**PROBLEM**
Below are records; count the lines among them that include the string "DEKEERRELREAAEKLLRYLVRQAQKSGSKEDREEAAAALERFRAYLAKNPDPDDDDEEGLAAAMSFKPRVKMSDWER", and state only the number.
☆ ☆ ☆ ☆
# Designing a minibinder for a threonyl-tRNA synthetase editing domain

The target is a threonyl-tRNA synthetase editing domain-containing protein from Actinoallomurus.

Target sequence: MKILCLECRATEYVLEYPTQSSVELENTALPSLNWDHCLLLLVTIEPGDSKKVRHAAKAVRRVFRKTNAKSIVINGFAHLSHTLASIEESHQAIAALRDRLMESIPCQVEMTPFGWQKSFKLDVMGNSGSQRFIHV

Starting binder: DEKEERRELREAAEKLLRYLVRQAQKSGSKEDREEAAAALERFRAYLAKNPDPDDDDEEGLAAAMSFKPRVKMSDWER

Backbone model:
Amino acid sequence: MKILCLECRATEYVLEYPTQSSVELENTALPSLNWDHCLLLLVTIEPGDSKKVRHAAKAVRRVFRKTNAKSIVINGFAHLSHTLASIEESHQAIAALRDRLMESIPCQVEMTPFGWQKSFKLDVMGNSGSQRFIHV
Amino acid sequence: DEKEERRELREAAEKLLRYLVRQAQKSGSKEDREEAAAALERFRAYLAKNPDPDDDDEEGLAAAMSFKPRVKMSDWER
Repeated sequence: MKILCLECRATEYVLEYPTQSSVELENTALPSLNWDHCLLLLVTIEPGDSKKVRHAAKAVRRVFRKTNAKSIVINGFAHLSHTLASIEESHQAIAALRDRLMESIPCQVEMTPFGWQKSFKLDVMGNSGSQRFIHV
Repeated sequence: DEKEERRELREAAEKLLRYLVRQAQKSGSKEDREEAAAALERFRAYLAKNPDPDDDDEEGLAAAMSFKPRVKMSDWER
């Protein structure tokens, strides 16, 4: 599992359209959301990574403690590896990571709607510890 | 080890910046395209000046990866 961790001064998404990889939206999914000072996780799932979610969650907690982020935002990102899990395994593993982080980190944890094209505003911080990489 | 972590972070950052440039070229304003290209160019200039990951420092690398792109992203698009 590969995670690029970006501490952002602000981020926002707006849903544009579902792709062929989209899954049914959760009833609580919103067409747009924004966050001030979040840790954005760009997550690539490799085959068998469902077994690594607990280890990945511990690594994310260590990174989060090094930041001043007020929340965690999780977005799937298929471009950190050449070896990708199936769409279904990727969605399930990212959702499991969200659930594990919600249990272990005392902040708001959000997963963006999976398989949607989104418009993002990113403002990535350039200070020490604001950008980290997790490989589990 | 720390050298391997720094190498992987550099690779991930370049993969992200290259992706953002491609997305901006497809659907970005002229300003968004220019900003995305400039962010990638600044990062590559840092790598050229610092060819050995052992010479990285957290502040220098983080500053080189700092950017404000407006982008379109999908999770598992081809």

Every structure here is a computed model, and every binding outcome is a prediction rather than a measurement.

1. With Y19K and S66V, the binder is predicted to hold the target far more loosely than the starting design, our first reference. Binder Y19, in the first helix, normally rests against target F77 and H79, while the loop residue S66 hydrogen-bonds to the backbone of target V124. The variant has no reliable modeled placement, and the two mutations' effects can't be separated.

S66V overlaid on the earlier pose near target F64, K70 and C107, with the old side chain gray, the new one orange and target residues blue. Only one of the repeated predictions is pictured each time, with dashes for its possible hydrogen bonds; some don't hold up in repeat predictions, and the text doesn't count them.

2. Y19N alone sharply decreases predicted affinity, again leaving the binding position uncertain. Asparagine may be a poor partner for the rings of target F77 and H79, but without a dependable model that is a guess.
☆ ☆ ☆ ☆
**RESULT FOR THIS EXERCISE**
3